Sortera's second AI-powered facility in Tennessee is now processing 240 million pounds of recycling annually. That's double their first plant's capacity, running on the same physical AI systems that sort through mountains of waste material at speed.
The headline figure is impressive. But the detail that matters is this: the facility went from installation to sellable output in seven days.
Installation to Revenue in a Week
Industrial facilities don't usually move that fast. A week from hardware installation to producing material you can actually sell is the kind of timeline that suggests someone has done this before - and learned how to make it repeatable.
That's the industrial maturity curve playing out. Sortera's first facility proved the concept. This one proves the model scales. And that one-week turnaround proves they've nailed the deployment process.
The facility runs AI vision systems trained to identify and sort recyclable materials at industrial throughput rates. It's doing the job that human sorters used to do, but faster and more consistently. The accuracy matters because contamination kills recycling economics. Miss a non-recyclable item in a batch and you've just tanked the value of thousands of pounds of otherwise good material.
Physical AI at Industrial Scale
This is physical AI - not just language models or image classifiers, but systems that have to make split-second decisions about three-dimensional objects moving at speed, then trigger mechanical systems to act on those decisions.
The challenge isn't just recognising a plastic bottle.

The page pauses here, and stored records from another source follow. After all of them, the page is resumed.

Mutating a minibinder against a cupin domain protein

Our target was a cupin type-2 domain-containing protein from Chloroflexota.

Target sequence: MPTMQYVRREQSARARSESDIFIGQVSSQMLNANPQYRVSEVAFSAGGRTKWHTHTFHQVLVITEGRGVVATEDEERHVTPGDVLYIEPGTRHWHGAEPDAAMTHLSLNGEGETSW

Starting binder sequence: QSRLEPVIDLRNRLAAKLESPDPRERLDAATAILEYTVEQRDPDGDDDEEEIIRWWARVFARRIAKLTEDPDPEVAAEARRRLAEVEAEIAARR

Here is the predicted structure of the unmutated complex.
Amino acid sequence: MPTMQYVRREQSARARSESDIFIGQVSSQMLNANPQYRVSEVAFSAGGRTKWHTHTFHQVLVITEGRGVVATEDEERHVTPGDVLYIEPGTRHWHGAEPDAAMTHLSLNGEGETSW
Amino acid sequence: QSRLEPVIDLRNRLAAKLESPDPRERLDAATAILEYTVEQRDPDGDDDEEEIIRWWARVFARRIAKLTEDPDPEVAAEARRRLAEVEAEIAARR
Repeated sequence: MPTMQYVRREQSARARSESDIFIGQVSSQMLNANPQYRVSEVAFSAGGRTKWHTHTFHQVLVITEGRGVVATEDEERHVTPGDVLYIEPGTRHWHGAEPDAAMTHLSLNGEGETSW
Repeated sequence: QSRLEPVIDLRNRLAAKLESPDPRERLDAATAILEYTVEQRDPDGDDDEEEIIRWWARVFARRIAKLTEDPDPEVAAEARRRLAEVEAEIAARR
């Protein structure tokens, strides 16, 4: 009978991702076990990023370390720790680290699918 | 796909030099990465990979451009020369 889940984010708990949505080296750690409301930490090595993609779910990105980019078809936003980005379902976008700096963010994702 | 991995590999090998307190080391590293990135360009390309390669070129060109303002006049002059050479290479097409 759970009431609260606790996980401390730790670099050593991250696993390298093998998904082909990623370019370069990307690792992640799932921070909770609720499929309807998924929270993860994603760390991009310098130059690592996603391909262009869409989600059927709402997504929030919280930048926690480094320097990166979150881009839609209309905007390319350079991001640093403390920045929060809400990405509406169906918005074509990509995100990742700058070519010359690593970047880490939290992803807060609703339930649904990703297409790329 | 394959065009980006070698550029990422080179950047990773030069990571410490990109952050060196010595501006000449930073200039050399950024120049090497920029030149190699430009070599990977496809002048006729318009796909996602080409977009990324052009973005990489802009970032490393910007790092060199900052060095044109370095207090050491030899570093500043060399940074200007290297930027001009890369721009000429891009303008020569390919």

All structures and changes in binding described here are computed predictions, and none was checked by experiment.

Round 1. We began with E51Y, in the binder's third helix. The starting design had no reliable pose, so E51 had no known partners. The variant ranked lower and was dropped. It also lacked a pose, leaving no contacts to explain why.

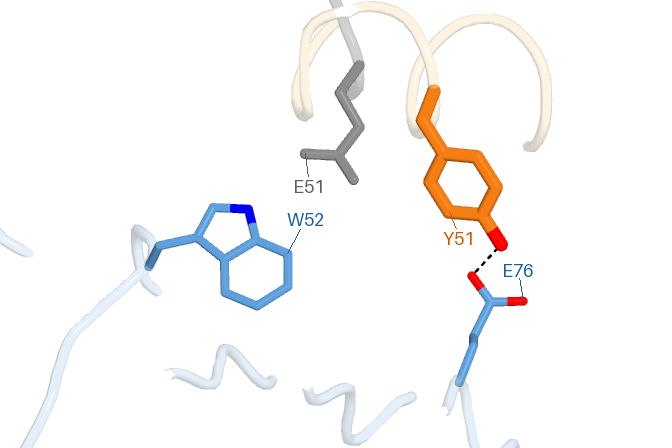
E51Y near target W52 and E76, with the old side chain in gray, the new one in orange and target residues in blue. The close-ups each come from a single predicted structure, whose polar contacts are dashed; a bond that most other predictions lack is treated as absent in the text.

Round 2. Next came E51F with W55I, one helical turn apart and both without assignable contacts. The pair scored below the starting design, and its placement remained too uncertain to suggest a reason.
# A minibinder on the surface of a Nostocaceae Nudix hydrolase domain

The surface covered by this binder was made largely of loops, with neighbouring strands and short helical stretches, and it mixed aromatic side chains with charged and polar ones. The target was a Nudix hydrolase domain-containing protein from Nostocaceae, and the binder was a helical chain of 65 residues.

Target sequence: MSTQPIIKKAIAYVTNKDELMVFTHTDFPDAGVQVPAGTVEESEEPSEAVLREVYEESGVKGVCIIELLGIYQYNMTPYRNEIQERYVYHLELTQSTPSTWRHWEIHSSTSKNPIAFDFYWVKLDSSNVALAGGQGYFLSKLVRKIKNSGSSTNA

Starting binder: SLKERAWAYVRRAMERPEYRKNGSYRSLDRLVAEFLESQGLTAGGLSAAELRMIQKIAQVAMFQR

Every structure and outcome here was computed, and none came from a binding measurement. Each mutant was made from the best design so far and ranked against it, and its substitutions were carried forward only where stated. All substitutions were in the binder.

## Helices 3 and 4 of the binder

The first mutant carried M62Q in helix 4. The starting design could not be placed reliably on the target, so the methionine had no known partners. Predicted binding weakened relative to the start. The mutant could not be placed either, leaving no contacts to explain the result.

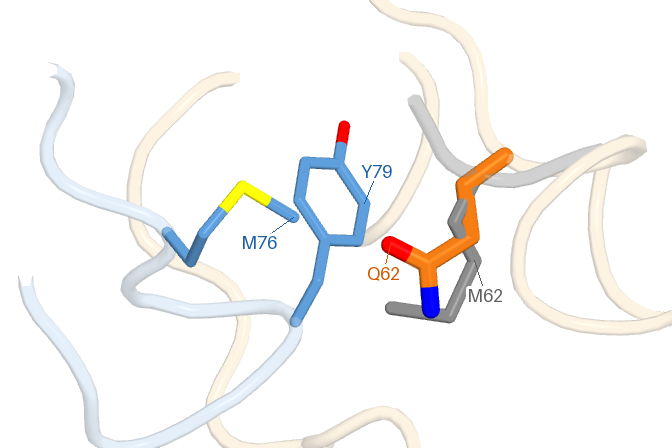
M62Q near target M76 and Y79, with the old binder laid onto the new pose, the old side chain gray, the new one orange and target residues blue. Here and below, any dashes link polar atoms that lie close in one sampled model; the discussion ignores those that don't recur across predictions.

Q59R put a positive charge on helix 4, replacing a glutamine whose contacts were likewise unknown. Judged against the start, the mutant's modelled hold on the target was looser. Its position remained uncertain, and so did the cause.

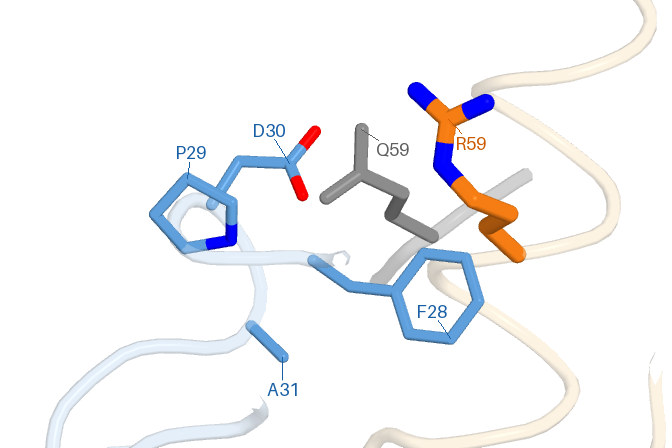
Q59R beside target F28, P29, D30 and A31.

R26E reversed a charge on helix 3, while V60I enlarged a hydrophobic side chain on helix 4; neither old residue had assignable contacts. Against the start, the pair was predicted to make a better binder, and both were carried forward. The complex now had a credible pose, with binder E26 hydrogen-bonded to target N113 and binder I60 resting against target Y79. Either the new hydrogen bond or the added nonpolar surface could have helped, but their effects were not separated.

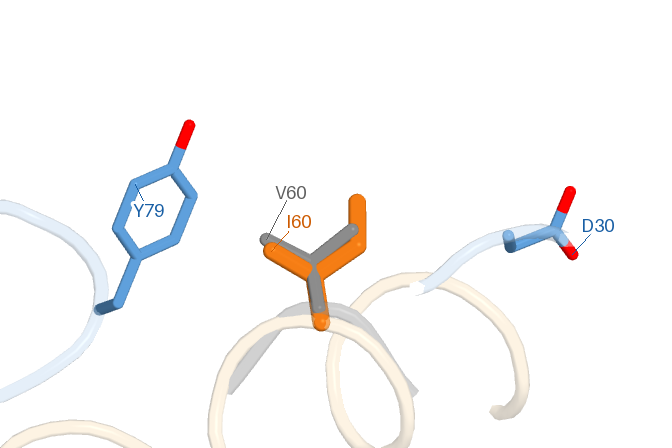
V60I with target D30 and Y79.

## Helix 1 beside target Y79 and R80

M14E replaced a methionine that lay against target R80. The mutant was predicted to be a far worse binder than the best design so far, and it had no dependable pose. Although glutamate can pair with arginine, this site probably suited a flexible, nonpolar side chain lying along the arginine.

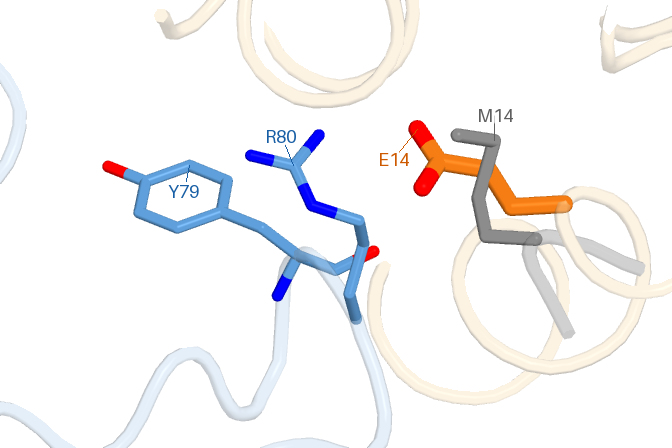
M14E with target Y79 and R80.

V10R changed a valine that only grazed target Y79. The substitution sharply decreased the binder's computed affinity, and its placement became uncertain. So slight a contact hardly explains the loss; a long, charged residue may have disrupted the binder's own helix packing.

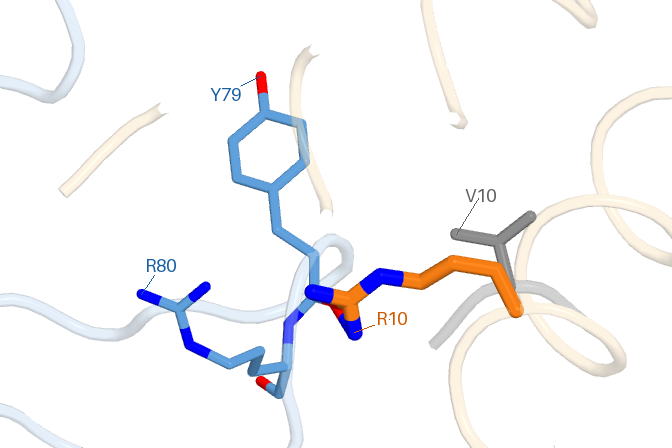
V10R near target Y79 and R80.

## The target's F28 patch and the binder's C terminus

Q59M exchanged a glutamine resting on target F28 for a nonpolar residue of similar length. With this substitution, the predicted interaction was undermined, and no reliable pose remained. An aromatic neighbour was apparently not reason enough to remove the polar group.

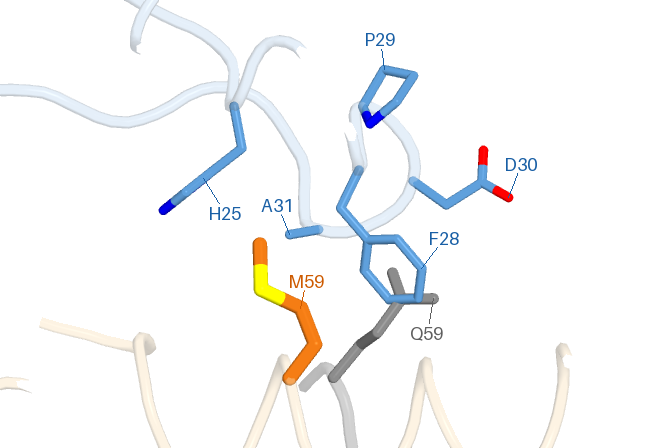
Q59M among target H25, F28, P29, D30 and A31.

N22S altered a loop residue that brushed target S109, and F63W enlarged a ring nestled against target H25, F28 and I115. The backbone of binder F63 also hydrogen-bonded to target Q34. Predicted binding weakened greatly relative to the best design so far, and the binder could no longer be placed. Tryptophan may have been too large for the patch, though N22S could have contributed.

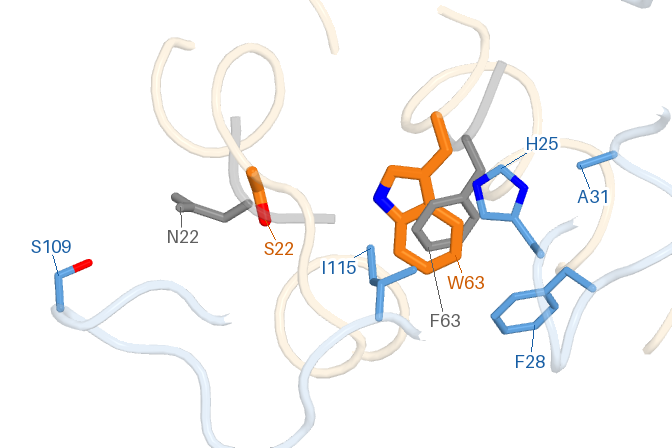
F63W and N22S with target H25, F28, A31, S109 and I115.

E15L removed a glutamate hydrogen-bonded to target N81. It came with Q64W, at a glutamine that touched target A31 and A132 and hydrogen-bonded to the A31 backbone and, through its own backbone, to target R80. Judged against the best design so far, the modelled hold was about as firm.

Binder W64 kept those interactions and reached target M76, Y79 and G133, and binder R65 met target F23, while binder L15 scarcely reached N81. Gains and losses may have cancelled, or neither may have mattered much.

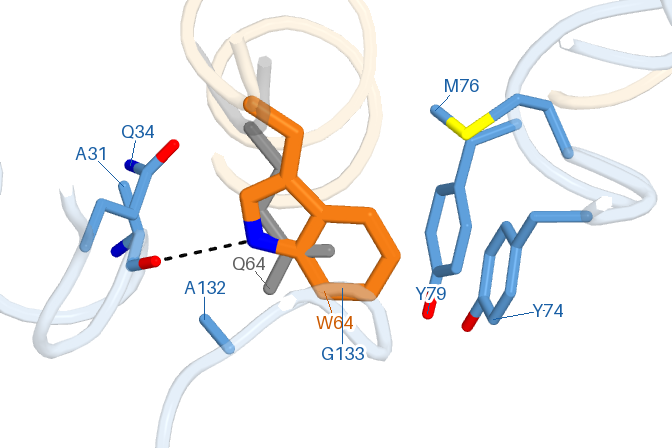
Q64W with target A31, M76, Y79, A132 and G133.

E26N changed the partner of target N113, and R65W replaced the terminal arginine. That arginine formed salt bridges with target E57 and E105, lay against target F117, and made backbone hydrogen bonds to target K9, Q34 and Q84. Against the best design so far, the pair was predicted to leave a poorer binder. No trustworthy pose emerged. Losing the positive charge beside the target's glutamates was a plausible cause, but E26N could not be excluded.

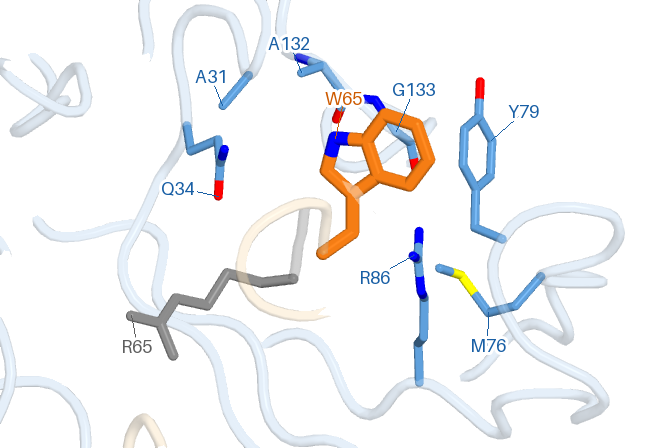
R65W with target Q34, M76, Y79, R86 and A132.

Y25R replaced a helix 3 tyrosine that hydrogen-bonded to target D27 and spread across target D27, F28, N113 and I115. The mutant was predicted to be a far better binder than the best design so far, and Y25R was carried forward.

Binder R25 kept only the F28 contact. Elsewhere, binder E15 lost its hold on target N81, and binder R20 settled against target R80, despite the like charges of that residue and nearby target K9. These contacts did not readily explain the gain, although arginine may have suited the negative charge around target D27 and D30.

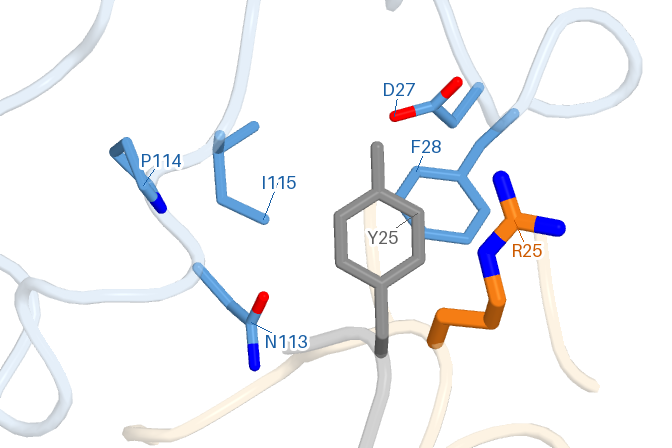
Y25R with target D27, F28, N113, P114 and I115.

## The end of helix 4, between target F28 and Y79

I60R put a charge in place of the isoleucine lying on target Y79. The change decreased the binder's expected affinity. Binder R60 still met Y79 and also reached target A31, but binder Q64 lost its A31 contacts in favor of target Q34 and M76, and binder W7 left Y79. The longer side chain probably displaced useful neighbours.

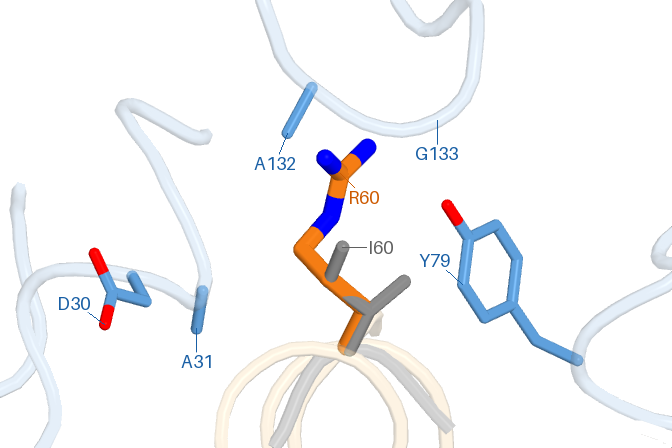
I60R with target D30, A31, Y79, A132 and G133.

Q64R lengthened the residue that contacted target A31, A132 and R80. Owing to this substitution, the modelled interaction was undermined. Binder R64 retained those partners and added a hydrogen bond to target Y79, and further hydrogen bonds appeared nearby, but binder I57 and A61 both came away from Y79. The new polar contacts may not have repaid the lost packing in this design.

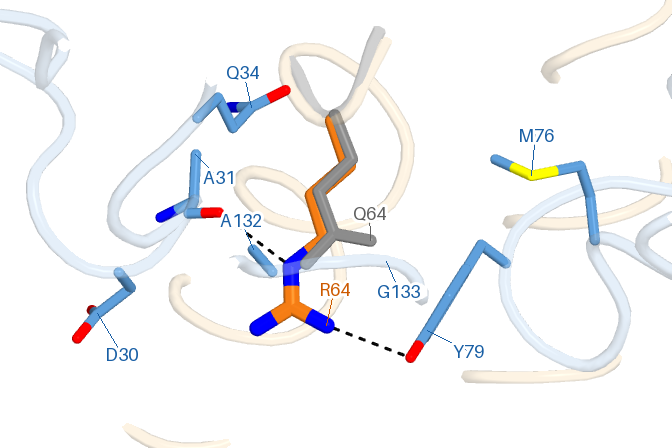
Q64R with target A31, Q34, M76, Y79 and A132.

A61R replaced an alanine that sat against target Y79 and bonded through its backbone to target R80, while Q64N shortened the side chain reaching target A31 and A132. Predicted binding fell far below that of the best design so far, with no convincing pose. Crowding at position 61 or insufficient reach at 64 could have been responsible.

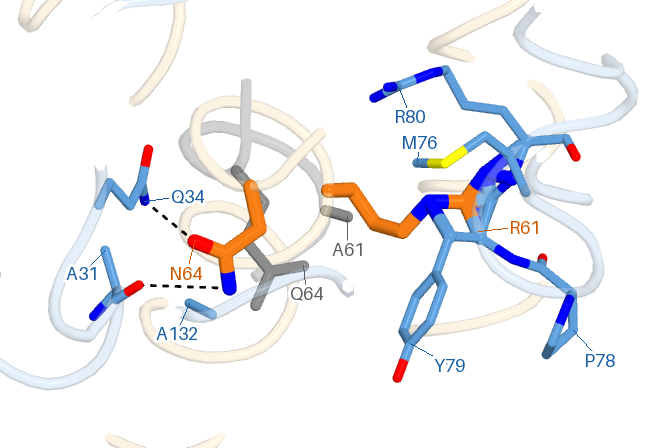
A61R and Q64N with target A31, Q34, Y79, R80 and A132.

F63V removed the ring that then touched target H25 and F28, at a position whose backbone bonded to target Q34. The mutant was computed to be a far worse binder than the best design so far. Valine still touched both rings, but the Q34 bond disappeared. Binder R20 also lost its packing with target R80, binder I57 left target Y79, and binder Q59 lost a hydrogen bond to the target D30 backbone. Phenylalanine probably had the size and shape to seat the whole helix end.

It's recognising it when it's moving, when it's partially obscured, when it's crushed or dirty or mixed in with dozens of other objects. Then you have to route it to the right conveyor at exactly the right moment. Miss the timing window and it's gone.
That integration - vision, decision-making, and mechanical control working together reliably - is where most physical AI projects still fail. Sortera's one-week deployment suggests they've solved that integration problem at a repeatable level.
The Economics That Matter
Recycling facilities live and die on throughput and accuracy. Processing 240 million pounds a year only makes economic sense if the output quality is high enough to command market prices.
The fact that this facility is operational - not a pilot, not a proof of concept, but a second commercial deployment - means the economics work. Someone ran the numbers, decided it made business sense, and committed capital to doubling capacity.
That's a different signal than a startup demo or a research paper. It's the market saying this technology is ready for industrial deployment.
What This Enables Next
If you can deploy a facility in a week, you can scale faster than traditional industrial infrastructure allows. That changes the expansion curve for any company in this space.
It also means retrofitting existing facilities becomes viable. Most recycling plants are constrained by manual sorting capacity. If you can drop in AI systems that integrate quickly, you've just opened up a massive retrofit market.
And it demonstrates that physical AI can handle messy, unstructured environments at industrial scale. That's not just a win for recycling - it's a proof point for every other industry looking at deploying AI in physical operations.
The next version of this story will be about how many facilities Sortera brings online in the next 12 months. If they can maintain that one-week deployment cycle, the growth curve gets steep fast.